While there is broad agreement there are problems in our health sector that must be solved, the American people consistently have said they oppose government control. Yet many of the decisions now being made in the bowels of the bureaucracy could lead to a government system that people fear.
The consequences of government involvement in health care have become more and more apparent as people have become informed about what the health overhaul law would do. No longer does the government seem to be a fairy godmother but rather a tough enforcer of an avalanche of new mandates, taxes and regulatory requirements.
The assurance that government would make sure all Americans have health care coverage has turned into a mandate that we all must have insurance defined by the government and with the government determining what our “choice” of health policies will be.
The latest example of our loss of individual control over health care decisions is playing out deep in the weeds of definitions over what must be counted as medical care and what counts as administrative expense in health insurance — the so-called “medical loss ratio,” or MLR. According to the new law, at least 85% of premium dollars must be spent on medical care for large firms and 80% for smaller ones.
It sounds like a simple and straightforward issue, but a world of challenges and complexity lies beneath the surface. The National Association of Insurance Commissioners (NAIC) has been charged with making recommendations to the federal government about what should and should not be counted in the equation.
To show how consequential the decision is, President Obama briefly scheduled, then canceled, a trip to speak to the NAIC meeting in Seattle in mid-August where the MLR issue was being debated.
Many of the decisions being made by regulators could make it almost impossible for private insurance companies to comply, leading inevitably to a government-run health system.
Connecticut state insurance commissioner Thomas Sullivan warned, “What we’ve learned since March, is that if you like your health insurance you may not be able to keep it,” he told the Seattle meeting, “and state regulators will have a role in implementing health care as long as that role supports the goals of HHS (the U.S. Department of Health and Human Services), which may not necessarily be what’s in the best interest of consumers.”

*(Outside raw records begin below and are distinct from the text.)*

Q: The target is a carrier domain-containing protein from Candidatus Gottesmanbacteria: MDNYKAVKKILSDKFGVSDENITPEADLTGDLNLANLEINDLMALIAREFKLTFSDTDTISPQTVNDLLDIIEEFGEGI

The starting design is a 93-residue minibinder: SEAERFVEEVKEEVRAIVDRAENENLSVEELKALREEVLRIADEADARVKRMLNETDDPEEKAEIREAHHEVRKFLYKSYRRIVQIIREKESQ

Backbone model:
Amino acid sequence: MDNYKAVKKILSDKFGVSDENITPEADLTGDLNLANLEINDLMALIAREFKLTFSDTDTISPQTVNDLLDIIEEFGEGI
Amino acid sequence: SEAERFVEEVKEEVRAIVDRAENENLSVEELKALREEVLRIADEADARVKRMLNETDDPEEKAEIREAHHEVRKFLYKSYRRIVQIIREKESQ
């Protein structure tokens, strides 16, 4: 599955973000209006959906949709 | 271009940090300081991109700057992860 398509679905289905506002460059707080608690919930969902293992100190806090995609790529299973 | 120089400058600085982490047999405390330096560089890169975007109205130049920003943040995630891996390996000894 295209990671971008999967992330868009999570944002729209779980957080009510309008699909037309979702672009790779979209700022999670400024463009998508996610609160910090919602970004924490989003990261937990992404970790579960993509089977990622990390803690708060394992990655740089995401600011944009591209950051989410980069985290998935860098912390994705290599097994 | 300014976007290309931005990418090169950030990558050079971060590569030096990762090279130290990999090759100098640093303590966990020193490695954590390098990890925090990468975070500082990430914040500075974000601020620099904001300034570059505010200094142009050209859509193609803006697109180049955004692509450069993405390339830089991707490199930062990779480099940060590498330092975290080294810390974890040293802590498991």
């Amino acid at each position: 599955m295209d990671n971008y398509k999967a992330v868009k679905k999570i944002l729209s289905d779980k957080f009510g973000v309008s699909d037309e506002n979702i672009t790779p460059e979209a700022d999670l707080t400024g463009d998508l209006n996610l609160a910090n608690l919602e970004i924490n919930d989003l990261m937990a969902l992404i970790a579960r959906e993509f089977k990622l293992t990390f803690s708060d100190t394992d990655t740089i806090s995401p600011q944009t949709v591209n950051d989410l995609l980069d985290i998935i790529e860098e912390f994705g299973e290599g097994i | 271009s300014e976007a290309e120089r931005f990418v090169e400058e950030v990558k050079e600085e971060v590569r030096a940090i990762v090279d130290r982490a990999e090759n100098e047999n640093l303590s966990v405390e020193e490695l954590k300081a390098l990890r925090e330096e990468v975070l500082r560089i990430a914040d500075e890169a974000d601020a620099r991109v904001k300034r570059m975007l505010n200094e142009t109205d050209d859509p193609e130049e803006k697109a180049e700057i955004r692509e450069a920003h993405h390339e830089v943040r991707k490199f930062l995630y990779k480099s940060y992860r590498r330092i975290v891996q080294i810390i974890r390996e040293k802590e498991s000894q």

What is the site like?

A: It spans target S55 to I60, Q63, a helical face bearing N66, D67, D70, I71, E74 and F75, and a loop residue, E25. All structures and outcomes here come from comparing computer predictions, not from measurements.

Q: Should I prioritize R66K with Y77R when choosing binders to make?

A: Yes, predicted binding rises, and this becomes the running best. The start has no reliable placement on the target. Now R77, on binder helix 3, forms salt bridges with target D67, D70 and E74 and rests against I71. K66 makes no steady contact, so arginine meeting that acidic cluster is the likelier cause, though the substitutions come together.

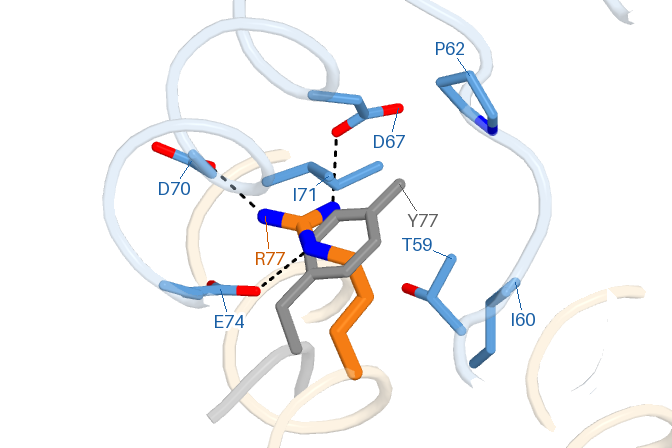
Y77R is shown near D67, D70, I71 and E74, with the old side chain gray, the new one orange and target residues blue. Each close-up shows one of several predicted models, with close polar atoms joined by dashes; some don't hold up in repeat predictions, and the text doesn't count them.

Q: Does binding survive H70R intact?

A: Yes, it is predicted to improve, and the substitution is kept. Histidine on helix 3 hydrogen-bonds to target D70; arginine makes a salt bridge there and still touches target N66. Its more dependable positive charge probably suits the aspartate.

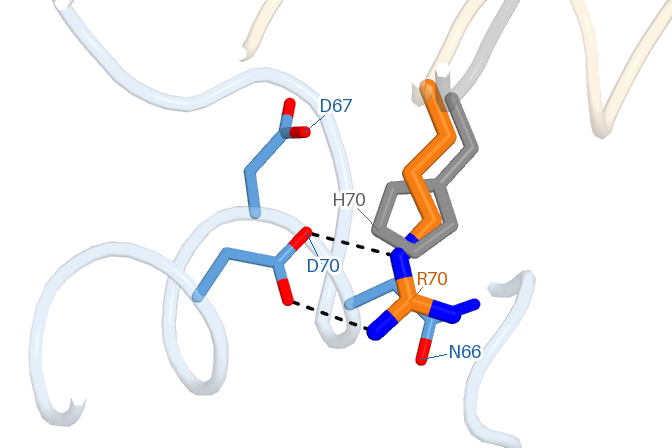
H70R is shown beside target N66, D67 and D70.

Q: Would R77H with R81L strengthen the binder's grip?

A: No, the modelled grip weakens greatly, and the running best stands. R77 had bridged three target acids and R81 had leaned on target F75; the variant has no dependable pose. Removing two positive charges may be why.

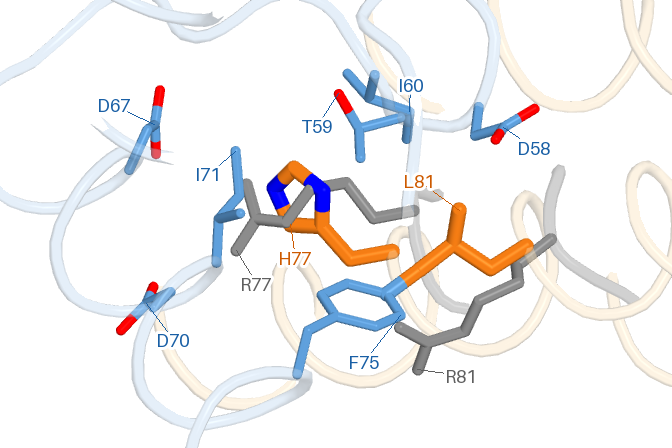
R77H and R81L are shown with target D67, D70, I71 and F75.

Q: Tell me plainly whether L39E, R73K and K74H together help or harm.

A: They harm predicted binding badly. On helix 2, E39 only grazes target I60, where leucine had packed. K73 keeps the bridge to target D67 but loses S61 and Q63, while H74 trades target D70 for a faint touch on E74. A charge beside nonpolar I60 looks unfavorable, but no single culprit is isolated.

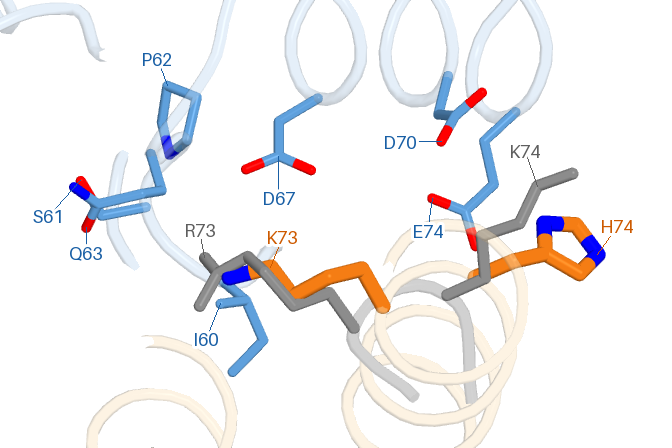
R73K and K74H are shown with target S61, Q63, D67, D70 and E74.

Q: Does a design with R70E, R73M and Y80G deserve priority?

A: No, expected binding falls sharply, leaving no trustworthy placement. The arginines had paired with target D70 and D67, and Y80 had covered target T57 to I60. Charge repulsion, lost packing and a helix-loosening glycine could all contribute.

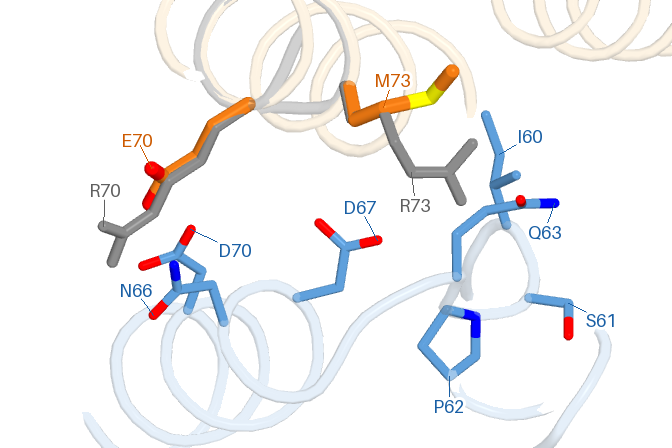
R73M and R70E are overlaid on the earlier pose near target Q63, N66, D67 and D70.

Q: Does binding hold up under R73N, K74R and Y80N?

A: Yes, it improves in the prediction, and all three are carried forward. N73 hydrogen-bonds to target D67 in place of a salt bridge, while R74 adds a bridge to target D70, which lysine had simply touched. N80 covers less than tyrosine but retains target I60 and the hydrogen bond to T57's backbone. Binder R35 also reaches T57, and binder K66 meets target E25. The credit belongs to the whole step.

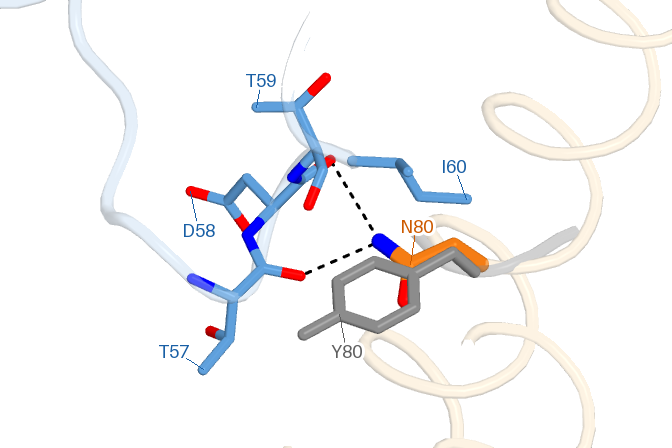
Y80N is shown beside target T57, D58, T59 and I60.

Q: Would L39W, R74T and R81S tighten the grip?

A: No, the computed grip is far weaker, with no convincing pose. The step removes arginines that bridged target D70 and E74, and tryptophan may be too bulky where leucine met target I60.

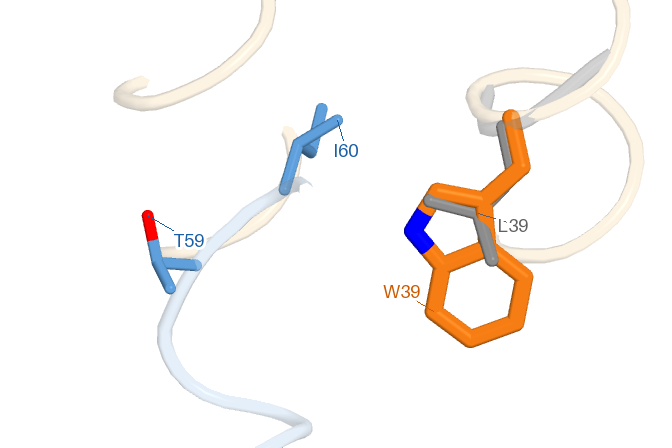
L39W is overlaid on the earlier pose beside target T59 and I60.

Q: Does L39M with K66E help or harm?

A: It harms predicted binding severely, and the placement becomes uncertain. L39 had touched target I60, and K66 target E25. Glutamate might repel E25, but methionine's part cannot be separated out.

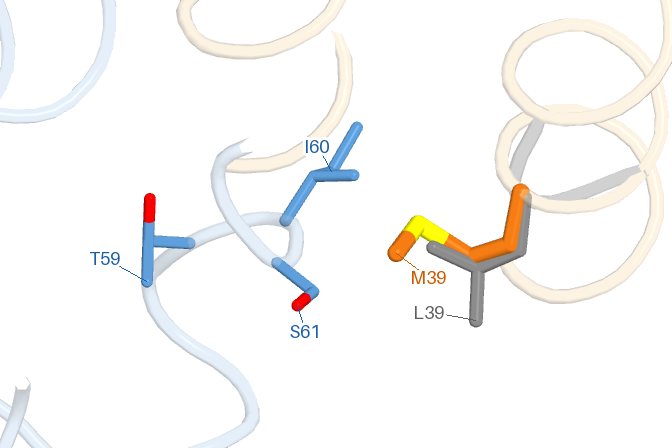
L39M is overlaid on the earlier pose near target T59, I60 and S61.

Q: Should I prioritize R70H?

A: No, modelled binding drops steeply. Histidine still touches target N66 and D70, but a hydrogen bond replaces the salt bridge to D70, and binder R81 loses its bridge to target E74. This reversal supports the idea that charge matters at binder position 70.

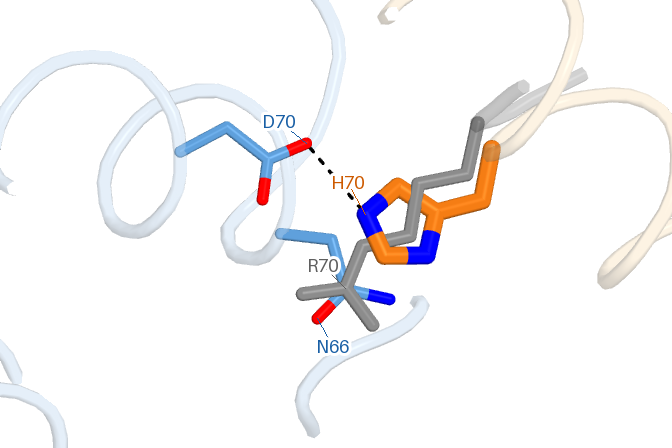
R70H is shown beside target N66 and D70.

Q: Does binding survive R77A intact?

He later told reporters: “I’m concerned there’s still a lot left to be done in interpretation … I fear that some have an agenda to interpret … with the express purpose of getting to a single-payer option.”

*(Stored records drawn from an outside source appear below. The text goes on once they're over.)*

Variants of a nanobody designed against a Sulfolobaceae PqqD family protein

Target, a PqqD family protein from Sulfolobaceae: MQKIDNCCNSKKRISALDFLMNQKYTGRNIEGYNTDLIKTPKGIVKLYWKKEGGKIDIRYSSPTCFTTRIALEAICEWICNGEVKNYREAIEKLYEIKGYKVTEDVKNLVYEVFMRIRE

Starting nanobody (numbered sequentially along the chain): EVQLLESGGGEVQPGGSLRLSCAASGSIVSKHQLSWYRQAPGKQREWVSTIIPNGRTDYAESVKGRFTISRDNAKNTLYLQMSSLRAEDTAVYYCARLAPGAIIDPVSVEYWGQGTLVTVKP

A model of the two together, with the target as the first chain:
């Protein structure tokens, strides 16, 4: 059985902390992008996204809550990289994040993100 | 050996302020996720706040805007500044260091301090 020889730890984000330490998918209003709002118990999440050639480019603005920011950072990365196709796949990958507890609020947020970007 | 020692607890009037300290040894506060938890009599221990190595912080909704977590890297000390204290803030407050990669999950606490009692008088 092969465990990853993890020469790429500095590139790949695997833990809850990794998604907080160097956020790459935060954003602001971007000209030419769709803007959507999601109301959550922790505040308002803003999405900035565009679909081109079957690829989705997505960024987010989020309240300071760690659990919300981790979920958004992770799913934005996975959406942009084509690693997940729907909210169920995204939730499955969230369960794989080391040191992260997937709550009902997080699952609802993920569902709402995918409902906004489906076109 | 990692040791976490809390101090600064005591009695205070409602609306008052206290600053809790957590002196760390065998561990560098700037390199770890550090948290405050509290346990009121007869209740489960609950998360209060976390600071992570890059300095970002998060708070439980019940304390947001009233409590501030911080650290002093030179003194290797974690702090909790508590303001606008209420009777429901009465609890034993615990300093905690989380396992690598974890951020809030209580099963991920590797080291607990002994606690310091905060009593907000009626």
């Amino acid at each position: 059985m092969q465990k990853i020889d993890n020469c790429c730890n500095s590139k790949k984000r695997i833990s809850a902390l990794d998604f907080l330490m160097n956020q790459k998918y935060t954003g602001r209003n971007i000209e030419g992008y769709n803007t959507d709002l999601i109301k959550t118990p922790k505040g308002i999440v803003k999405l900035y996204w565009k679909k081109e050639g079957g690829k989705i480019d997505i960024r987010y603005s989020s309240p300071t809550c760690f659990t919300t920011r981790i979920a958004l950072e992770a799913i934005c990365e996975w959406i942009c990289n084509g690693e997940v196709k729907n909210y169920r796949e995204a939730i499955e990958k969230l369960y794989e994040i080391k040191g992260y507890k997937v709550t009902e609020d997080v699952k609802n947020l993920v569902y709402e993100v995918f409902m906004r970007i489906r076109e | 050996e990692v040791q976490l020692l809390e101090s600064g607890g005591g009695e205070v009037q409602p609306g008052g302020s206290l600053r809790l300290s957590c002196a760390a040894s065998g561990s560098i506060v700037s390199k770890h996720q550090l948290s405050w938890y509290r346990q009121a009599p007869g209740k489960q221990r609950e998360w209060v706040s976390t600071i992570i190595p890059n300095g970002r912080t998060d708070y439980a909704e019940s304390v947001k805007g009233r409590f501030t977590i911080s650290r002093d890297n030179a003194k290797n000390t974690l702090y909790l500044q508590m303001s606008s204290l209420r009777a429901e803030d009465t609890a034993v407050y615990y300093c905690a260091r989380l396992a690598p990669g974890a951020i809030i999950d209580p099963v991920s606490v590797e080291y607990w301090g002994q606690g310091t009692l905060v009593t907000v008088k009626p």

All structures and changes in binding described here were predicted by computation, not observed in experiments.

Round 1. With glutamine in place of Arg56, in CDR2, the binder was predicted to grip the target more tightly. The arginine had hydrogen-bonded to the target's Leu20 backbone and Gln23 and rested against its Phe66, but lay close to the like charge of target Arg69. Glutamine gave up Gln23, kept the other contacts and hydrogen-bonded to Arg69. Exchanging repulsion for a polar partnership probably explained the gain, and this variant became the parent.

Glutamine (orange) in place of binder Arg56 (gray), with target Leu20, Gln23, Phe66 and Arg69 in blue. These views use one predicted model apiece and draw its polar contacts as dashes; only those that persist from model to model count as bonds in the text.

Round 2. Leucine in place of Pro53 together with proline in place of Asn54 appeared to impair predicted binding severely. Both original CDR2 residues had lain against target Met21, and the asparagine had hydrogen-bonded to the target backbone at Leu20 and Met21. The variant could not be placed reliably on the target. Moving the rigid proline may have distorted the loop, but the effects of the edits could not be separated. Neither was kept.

Many other health actuaries and experts at the Seattle meeting said they believed the MLR was meant to be so disruptive to private insurance that it would eventually push us into a single-payer system.
HHS is not obligated to take the recommendations of the NAIC. Ultimately, the bureaucracy will decide. And their decision will be hugely consequential.
An issue that is being most hotly debated right now is whether the federal, state and payroll taxes that insurance companies are required to pay must be counted today as administrative expenses or whether they can be subtracted from premium collections before the calculations are made.
Health insurers say the decision could determine whether they have the money to invest in fighting fraud, setting up networks of qualified physicians and updating information technologies. For other companies, the decision very well could determine whether they survive.
Six senior members of Congress also weighed in on the issue with a letter to the president of the NAIC, saying they meant for taxes to be counted as an administrative expense.
America’s Health Insurance Plans, which represents insurance companies, countered that the legislation specifically says taxes shouldn’t be counted. Other independent analysts have validated the AHIP position.
So the politicization of health care begins, with even the president set to weigh in on a decision that would make most people’s eyes glaze over in the minutia. The president will meet with the NAIC at the White House in September or so to discuss the issue.
It now is clear that decisions about what kind of health insurance we have, how much we must pay, what it covers or doesn’t cover, will be made by politicians and bureaucrats.
This evokes a statement by health economist Paul Starr in his Pulitzer Prize-winning book, “The Social Transformation of American Medicine”: “Political leaders since Bismarck seeking to strengthen the state or to advance their own or their party’s interests have used insurance against the costs of sickness as a means of turning benevolence to power.”
The process has begun. Unless ObamaCare can be rolled back, the politicization of American medicine will reach into the smallest decisions affecting our medical care for decades to come.
And, just five months after the health overhaul law was enacted, we see how the regulatory bureaucracy may well push us into the single-payer, government-run health care system that even the very liberal 111th Congress couldn’t enact.
Published in Investor’s Business Daily, August 20, 2010.